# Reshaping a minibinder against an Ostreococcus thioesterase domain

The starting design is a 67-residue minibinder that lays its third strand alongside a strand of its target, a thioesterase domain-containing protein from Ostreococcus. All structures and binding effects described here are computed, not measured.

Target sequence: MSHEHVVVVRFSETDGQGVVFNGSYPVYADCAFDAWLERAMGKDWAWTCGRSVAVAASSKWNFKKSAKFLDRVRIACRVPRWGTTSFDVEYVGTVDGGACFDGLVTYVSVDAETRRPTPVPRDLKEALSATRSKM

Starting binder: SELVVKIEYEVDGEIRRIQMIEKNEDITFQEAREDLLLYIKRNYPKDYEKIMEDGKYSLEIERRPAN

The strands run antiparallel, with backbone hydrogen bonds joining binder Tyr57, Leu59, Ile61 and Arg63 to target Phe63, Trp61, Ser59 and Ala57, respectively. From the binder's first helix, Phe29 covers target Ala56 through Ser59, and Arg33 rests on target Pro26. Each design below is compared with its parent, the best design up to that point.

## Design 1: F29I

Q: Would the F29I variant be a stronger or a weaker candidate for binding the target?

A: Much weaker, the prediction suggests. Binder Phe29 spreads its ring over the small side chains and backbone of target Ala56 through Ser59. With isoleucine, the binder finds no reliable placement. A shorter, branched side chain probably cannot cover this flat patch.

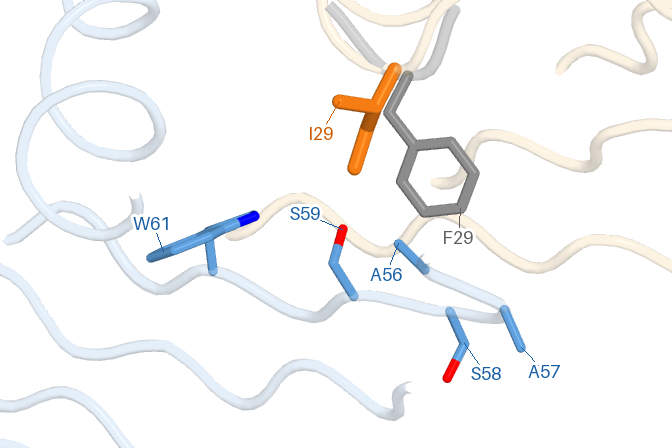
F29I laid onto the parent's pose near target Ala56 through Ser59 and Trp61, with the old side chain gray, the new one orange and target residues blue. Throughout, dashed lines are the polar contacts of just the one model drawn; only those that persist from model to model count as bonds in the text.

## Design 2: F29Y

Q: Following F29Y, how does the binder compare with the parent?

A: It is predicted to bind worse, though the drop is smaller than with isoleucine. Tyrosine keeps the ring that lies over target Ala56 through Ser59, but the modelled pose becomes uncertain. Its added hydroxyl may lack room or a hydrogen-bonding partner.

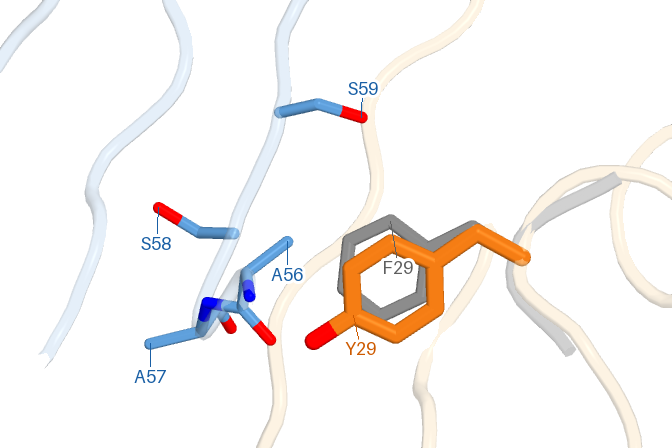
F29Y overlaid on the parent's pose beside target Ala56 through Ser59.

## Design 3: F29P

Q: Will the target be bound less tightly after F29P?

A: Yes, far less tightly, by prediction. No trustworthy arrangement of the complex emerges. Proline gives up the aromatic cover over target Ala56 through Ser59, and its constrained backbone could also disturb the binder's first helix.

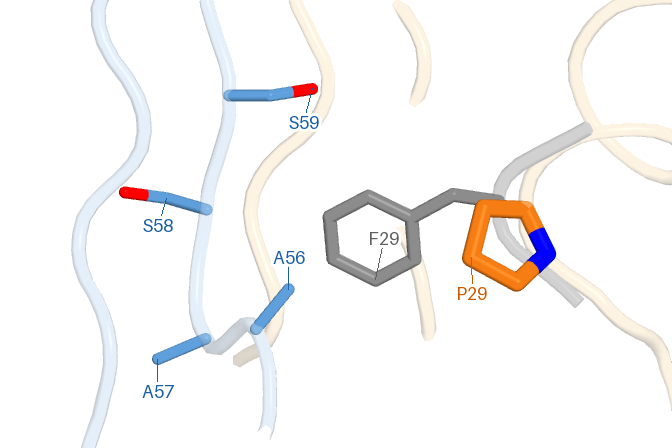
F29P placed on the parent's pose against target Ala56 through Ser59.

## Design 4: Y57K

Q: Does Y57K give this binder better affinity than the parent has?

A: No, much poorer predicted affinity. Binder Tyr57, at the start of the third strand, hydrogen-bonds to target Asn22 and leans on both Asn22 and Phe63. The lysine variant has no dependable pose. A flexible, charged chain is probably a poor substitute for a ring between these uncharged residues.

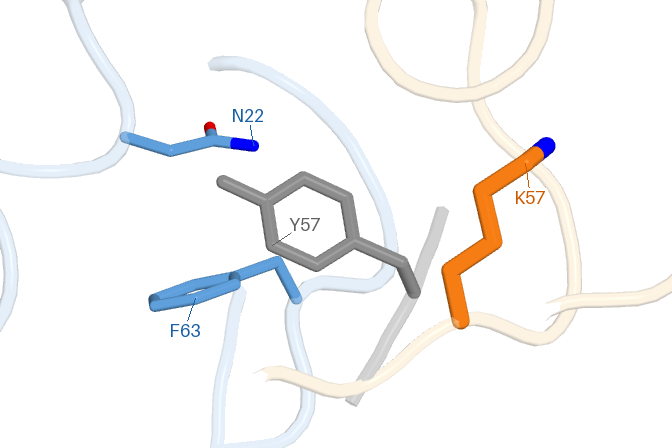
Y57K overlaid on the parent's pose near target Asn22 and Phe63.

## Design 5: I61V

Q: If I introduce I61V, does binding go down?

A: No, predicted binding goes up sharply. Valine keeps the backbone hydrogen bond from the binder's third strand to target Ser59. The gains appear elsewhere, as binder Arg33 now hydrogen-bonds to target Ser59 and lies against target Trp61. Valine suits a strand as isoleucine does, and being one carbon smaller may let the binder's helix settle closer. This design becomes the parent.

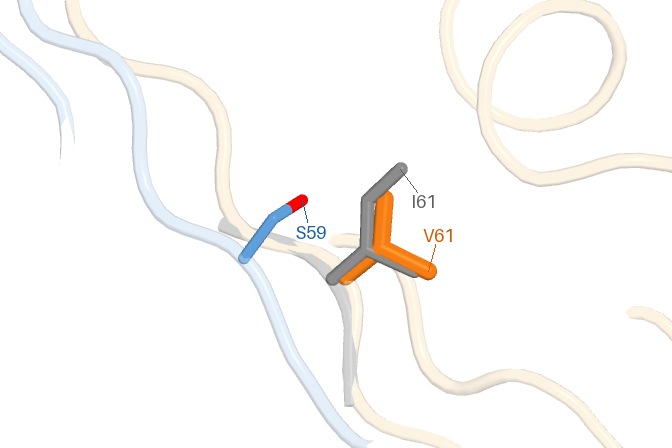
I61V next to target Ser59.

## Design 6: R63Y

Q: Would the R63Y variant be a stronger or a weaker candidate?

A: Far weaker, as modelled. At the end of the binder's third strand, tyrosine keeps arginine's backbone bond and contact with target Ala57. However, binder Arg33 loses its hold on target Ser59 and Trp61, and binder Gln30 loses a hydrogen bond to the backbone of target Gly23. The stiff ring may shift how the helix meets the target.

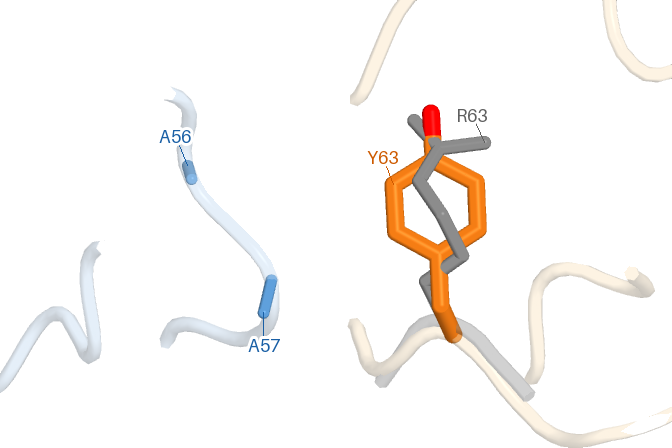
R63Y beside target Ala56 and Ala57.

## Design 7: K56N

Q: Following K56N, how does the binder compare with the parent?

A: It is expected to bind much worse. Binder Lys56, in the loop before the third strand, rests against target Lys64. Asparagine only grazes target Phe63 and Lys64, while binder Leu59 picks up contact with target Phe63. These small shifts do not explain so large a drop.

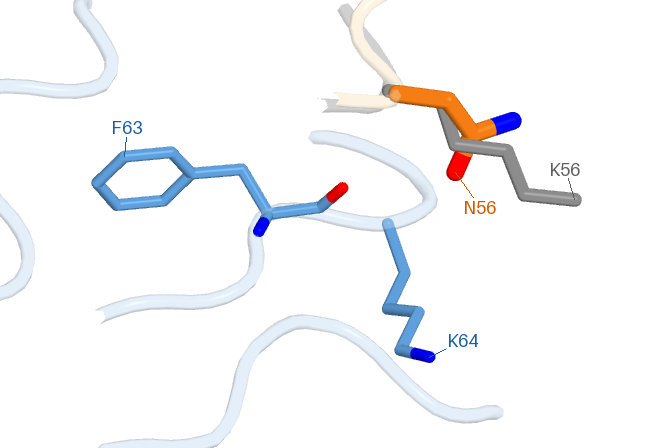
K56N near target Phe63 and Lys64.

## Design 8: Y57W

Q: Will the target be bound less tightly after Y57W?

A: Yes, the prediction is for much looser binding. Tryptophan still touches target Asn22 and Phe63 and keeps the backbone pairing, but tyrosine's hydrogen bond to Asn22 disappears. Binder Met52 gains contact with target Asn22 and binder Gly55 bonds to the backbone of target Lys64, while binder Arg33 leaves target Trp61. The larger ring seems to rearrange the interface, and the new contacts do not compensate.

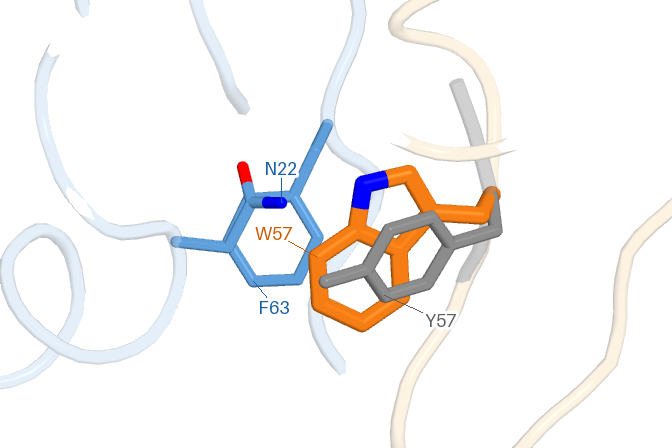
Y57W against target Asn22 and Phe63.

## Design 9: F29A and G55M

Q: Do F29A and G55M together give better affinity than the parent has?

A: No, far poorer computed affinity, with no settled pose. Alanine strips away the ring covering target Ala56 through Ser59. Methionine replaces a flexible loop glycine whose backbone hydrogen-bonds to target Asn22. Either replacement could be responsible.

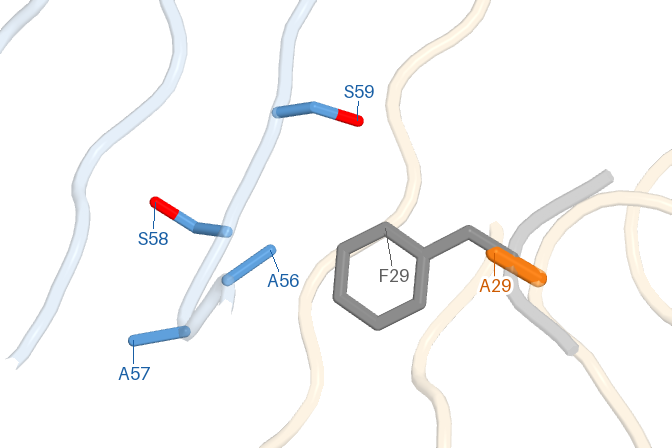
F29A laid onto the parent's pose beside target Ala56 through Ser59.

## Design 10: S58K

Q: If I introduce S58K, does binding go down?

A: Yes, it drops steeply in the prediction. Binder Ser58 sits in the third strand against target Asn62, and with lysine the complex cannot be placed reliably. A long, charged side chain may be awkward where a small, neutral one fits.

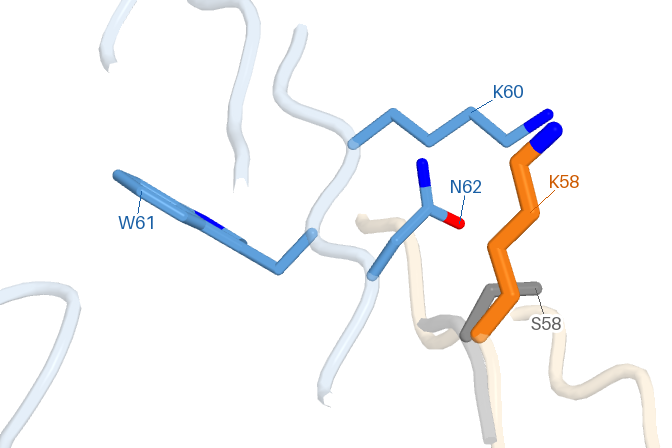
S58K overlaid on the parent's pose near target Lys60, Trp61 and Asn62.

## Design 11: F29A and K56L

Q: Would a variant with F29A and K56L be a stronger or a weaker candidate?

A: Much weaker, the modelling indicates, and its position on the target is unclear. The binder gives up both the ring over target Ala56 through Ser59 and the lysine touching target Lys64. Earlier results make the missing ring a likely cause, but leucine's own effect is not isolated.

What this task involves: Looking at the entries above, copy out every line in which "than" occurs.

Finished exercise:
A: It is predicted to bind worse, though the drop is smaller than with isoleucine. Tyrosine keeps the ring that lies over target Ala56 through Ser59, but the modelled pose becomes uncertain. Its added hydroxyl may lack room or a hydrogen-bonding partner.
Q: Does Y57K give this binder better affinity than the parent has?
Q: Do F29A and G55M together give better affinity than the parent has?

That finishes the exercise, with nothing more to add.